**ABOUT THIS EXERCISE**
Could you filter the data below down to the lines that hold the word "convincing"?

**INFORMATION SUPPLIED**
BEGIN

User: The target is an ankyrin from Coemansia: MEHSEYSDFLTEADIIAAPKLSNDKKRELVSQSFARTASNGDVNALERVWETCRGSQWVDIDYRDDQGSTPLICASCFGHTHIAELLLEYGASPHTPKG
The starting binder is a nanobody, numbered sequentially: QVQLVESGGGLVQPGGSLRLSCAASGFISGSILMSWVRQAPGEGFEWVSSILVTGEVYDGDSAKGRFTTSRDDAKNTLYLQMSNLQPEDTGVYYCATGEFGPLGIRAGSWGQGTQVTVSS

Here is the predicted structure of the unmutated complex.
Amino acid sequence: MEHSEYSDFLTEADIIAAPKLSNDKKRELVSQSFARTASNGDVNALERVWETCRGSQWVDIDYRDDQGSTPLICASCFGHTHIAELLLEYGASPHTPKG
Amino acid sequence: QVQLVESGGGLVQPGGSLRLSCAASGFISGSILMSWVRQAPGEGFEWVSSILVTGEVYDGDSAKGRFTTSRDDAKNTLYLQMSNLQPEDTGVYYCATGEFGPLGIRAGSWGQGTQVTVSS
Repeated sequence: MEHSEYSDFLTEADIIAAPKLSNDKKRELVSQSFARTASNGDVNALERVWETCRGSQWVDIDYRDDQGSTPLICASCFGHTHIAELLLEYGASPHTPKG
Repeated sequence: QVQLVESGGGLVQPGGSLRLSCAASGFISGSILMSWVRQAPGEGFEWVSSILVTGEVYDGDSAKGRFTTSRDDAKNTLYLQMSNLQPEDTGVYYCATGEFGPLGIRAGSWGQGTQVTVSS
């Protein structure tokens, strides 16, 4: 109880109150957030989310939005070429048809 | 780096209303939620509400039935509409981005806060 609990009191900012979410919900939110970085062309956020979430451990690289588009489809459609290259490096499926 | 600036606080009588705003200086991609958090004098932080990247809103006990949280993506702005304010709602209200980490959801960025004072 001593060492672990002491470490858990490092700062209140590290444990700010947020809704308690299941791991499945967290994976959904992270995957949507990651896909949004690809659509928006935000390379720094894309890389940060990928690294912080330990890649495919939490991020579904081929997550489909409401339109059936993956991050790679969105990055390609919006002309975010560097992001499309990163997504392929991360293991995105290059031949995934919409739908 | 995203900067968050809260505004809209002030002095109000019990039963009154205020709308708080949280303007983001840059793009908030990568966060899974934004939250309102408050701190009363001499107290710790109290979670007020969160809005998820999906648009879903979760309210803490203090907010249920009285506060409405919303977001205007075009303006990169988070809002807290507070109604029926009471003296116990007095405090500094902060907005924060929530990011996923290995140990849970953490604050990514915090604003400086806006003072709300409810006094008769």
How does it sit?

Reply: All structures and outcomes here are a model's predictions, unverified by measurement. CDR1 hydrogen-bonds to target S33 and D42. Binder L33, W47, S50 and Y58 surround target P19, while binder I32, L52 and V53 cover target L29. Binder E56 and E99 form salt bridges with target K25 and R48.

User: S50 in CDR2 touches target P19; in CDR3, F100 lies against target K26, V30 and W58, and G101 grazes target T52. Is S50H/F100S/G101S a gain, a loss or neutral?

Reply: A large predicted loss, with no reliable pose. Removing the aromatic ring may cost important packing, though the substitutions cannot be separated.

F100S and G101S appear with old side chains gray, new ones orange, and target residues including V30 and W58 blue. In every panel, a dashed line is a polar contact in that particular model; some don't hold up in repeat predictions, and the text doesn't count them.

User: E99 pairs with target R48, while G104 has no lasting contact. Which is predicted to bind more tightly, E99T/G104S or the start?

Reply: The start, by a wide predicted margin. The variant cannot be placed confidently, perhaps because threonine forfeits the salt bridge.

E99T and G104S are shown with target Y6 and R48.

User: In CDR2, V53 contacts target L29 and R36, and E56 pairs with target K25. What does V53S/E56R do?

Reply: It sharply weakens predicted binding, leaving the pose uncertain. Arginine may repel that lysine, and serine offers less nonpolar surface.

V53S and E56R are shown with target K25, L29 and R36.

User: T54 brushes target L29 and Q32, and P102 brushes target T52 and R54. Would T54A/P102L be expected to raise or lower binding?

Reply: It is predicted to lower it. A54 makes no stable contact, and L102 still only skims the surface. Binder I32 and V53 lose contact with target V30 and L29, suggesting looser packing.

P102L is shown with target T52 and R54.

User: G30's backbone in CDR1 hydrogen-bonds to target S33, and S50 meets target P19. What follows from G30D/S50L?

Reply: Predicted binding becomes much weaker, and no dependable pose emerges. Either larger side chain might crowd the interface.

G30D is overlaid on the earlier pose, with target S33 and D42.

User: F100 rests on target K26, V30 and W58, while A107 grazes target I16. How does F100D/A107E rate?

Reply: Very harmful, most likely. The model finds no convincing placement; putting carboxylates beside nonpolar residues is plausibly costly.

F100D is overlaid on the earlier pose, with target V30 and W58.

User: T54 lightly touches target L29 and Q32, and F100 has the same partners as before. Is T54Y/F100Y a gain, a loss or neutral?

END
BEGIN

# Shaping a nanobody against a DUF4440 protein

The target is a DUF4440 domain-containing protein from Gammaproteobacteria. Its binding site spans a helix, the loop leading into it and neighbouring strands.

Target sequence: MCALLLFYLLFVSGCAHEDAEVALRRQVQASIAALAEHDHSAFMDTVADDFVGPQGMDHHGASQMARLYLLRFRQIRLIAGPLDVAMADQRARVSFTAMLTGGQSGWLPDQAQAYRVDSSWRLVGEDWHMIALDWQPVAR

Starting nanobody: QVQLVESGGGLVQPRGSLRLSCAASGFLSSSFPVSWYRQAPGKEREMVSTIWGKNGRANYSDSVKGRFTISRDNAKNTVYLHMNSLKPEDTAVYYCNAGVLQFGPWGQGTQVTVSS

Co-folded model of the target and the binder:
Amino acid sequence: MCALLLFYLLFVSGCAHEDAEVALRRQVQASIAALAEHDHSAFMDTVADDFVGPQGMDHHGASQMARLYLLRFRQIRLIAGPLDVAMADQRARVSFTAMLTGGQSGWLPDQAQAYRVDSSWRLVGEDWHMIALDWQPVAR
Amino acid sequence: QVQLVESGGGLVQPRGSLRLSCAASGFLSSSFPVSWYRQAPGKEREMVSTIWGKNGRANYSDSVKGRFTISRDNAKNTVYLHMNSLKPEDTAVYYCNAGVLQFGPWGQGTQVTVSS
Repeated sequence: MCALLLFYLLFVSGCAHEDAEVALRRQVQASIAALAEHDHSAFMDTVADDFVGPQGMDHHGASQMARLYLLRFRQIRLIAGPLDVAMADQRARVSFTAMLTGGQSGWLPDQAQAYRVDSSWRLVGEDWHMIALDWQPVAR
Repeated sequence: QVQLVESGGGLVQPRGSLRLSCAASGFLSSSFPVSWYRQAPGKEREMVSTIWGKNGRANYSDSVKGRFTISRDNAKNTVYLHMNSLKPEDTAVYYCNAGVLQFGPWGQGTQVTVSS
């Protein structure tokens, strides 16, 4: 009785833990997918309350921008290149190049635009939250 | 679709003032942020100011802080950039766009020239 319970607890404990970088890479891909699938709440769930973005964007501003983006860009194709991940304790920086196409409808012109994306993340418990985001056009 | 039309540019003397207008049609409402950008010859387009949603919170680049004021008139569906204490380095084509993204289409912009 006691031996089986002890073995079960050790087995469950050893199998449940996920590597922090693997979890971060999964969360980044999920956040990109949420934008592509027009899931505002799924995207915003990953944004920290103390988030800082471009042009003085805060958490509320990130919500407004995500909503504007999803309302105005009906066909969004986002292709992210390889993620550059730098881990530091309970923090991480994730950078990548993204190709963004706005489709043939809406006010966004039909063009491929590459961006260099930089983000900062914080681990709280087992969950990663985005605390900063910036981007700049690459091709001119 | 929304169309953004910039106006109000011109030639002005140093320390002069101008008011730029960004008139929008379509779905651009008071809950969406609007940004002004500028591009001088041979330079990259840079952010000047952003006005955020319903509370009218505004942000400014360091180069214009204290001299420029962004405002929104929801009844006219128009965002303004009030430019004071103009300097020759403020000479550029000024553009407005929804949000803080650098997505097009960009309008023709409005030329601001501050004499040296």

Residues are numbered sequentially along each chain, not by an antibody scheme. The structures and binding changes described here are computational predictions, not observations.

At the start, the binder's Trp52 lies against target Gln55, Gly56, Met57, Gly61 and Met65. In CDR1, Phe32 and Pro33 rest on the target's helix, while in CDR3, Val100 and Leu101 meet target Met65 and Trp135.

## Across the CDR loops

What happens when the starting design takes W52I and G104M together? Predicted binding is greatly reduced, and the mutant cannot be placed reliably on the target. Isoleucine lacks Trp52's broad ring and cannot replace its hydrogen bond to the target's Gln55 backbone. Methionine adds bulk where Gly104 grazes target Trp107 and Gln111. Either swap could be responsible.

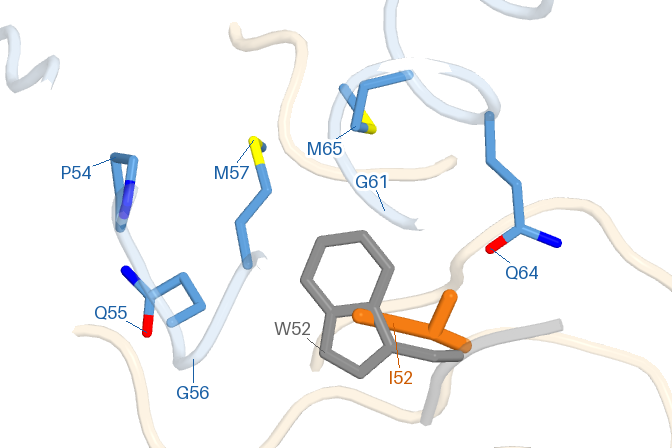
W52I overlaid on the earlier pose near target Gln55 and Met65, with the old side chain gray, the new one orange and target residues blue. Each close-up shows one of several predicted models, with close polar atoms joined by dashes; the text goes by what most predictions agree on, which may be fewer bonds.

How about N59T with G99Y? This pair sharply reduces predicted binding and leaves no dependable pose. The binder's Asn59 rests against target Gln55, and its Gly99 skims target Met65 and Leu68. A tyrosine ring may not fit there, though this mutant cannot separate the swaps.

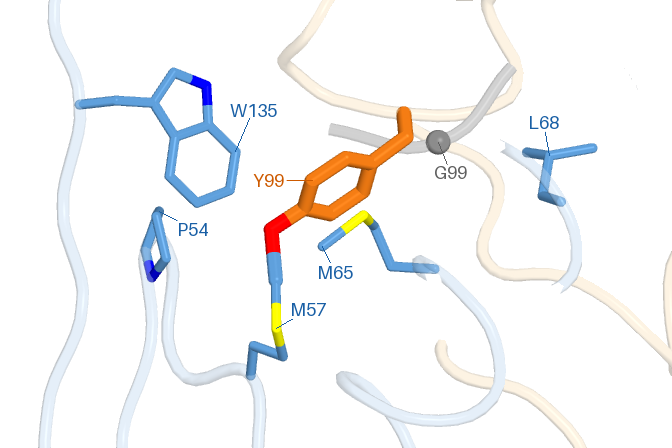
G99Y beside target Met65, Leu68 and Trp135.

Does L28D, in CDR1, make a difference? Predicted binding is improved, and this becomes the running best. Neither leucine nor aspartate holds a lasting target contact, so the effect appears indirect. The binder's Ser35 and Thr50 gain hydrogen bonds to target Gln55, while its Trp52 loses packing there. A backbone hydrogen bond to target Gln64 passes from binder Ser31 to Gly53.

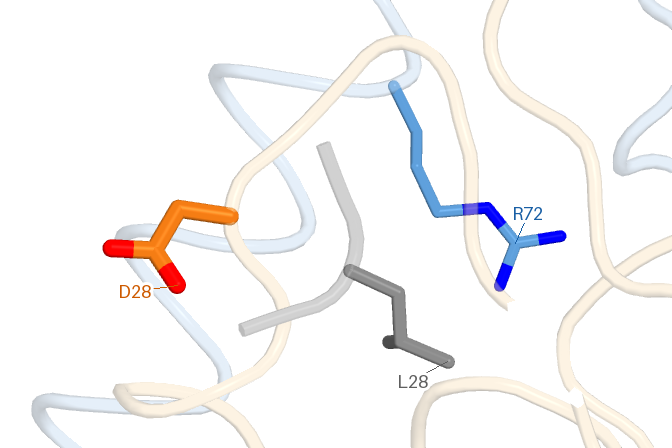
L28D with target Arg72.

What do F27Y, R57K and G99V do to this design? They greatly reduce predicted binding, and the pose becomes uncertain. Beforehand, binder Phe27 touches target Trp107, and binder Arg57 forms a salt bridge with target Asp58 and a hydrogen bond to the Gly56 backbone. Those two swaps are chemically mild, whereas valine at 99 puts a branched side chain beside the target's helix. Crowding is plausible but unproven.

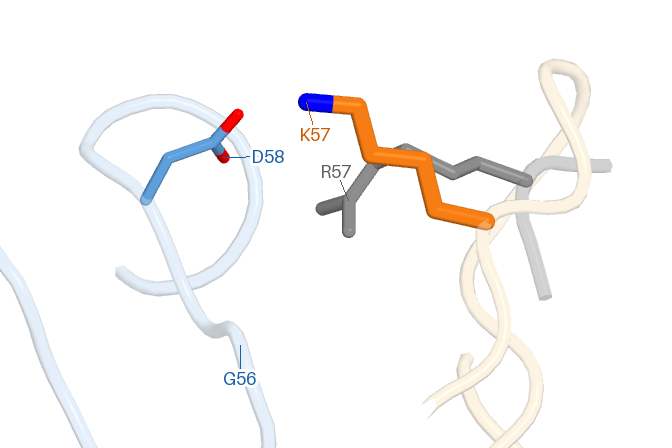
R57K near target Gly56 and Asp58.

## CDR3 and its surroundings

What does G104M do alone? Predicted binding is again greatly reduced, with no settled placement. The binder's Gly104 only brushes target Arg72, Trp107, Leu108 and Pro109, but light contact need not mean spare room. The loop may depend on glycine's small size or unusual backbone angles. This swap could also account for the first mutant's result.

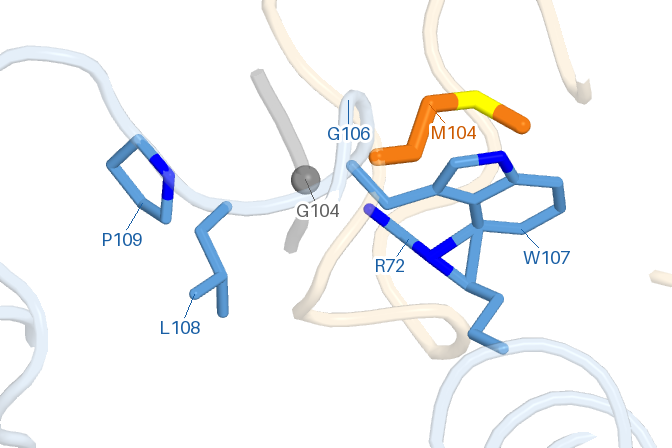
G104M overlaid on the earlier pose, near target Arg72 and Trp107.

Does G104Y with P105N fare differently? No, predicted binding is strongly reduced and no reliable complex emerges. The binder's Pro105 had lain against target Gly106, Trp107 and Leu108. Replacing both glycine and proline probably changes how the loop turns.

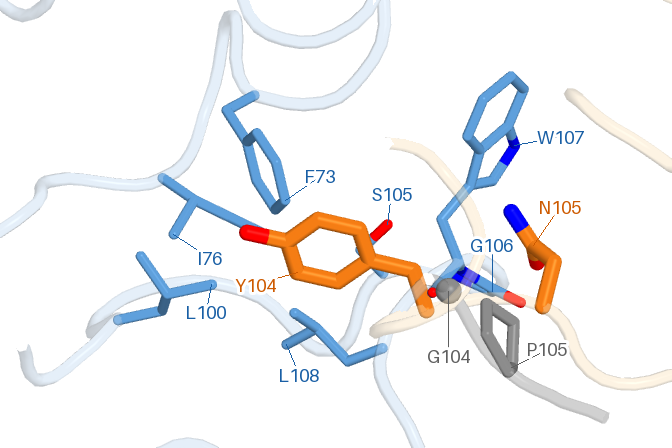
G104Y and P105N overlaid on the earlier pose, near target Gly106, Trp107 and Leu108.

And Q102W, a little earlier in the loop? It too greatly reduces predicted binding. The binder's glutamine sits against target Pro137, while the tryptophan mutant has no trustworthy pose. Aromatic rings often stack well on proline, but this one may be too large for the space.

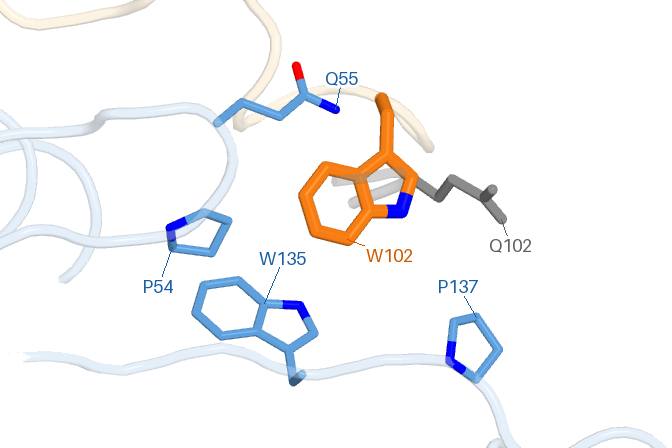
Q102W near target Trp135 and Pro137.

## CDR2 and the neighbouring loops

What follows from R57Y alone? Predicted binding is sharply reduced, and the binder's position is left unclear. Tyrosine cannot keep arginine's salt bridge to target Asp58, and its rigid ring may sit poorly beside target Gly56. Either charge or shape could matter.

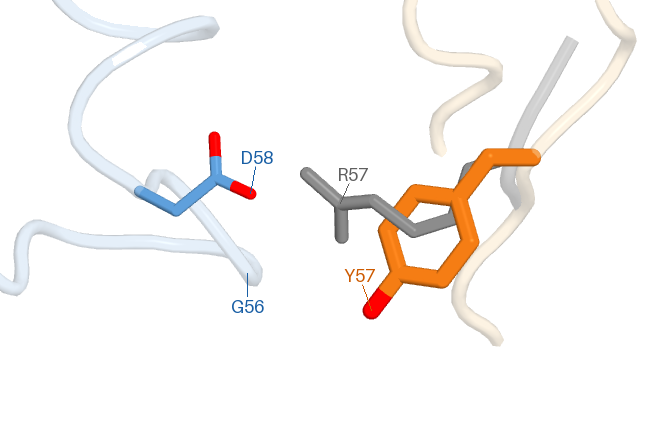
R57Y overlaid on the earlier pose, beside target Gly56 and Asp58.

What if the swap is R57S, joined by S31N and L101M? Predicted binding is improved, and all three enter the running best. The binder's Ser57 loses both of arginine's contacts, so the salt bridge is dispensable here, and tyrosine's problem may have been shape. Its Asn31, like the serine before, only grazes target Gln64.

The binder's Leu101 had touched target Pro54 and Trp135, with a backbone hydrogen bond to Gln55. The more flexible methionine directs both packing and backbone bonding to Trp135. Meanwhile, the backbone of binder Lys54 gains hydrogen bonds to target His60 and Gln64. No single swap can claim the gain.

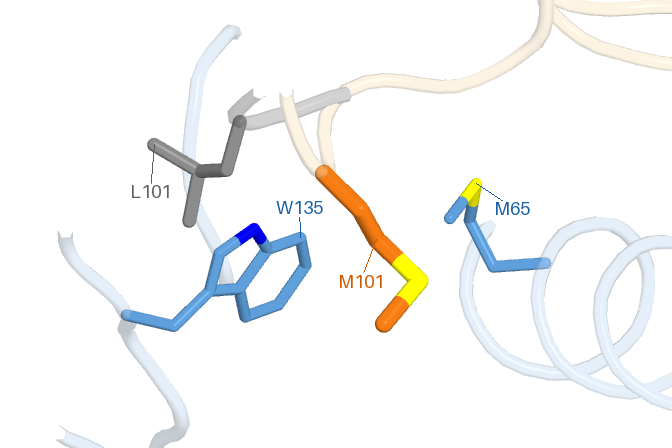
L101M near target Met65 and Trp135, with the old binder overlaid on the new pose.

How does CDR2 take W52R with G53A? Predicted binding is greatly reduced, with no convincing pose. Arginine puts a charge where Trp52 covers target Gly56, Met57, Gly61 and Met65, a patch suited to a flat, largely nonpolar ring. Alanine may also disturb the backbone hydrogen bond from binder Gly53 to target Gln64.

END
BEGIN

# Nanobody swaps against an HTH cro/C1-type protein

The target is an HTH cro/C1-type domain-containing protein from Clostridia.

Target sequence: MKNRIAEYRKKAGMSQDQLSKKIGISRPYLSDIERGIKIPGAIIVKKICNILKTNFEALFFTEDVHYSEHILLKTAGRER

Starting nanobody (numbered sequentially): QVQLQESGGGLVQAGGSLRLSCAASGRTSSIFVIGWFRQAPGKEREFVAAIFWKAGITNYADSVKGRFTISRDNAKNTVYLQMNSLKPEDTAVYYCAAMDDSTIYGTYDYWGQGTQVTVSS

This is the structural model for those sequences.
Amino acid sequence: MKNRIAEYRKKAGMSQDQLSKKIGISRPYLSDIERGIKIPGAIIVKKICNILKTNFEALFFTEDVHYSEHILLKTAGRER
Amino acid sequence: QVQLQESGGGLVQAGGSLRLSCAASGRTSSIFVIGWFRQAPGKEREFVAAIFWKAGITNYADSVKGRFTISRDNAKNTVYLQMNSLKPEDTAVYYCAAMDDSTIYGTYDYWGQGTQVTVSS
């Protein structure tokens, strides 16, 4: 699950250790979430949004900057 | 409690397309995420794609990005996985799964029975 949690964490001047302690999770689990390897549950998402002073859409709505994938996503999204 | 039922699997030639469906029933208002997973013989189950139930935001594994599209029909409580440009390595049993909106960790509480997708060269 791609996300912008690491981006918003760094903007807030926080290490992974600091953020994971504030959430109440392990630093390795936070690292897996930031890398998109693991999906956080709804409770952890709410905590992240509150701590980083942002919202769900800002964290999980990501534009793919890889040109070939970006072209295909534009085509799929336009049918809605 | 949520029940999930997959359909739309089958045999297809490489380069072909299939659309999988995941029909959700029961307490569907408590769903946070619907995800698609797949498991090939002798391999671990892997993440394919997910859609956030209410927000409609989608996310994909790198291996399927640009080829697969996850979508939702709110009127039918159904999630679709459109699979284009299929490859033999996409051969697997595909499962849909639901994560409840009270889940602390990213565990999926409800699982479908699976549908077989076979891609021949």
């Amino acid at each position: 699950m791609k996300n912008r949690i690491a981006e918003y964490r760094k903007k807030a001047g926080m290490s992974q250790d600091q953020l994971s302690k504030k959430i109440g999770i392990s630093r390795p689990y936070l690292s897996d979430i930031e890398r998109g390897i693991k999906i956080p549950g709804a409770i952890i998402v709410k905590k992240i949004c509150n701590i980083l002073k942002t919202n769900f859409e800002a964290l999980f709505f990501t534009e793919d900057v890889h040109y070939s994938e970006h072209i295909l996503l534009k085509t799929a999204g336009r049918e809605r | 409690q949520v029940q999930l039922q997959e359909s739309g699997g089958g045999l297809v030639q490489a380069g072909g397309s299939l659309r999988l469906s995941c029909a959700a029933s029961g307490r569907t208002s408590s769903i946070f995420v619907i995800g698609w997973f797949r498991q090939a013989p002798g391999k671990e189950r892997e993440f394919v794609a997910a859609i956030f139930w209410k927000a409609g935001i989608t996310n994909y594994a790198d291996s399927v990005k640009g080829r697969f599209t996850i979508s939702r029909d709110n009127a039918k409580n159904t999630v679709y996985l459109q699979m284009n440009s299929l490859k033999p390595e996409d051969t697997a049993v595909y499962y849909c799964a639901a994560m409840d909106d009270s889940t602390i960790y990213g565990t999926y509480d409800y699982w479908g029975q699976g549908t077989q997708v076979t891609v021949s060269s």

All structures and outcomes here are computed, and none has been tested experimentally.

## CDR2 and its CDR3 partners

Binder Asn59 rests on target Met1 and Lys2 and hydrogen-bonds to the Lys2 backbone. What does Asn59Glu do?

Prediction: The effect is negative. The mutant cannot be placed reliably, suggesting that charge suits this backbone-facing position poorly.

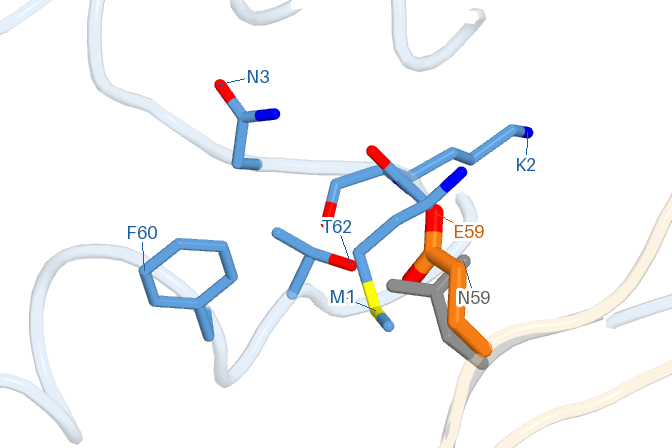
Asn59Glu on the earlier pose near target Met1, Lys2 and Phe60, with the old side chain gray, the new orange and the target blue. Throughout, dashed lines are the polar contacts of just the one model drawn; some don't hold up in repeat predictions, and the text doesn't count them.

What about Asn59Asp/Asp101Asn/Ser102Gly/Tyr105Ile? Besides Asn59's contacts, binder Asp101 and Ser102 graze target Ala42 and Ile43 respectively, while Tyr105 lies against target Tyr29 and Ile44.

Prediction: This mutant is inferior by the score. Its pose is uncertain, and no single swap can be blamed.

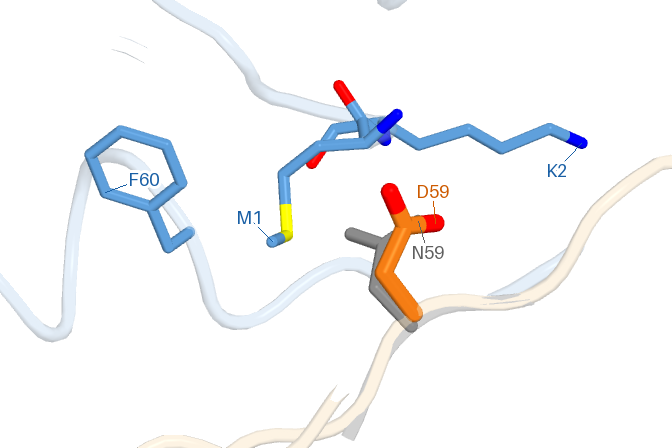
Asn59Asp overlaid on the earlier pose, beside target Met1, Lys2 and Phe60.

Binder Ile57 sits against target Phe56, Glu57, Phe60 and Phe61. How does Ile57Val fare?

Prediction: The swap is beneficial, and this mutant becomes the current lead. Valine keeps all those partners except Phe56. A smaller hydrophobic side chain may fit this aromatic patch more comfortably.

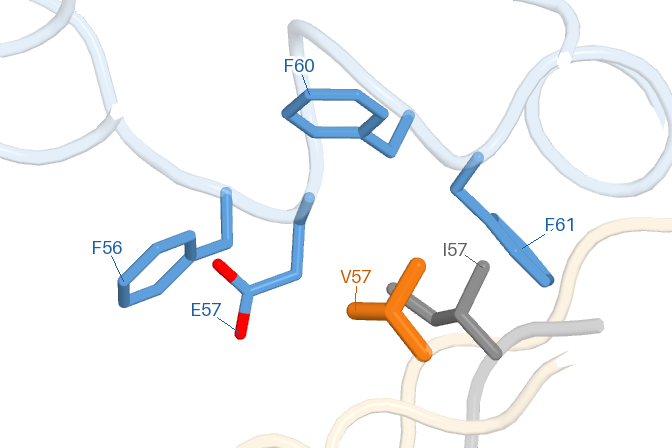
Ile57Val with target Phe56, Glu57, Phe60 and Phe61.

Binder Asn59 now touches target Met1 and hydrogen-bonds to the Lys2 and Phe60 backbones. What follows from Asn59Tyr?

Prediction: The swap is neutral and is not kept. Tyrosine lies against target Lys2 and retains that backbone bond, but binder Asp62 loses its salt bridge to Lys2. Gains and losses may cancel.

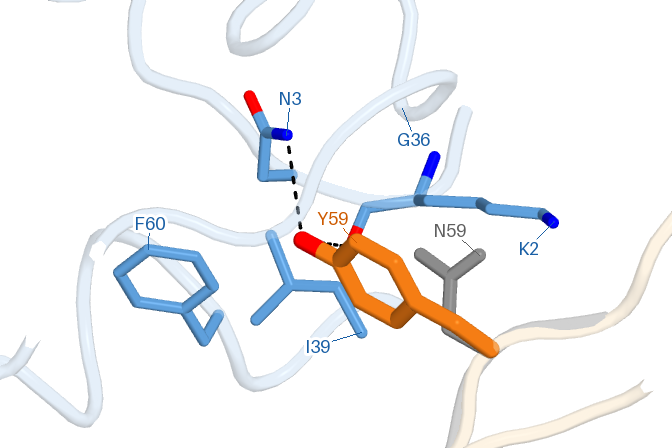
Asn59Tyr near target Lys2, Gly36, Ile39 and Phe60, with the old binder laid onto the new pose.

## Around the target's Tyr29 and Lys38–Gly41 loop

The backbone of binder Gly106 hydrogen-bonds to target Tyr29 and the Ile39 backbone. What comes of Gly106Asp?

END

**REPLY TO THE TASK**
Reply: Very harmful, most likely. The model finds no convincing placement; putting carboxylates beside nonpolar residues is plausibly costly.
How does CDR2 take W52R with G53A? Predicted binding is greatly reduced, with no convincing pose. Arginine puts a charge where Trp52 covers target Gly56, Met57, Gly61 and Met65, a patch suited to a flat, largely nonpolar ring. Alanine may also disturb the backbone hydrogen bond from binder Gly53 to target Gln64.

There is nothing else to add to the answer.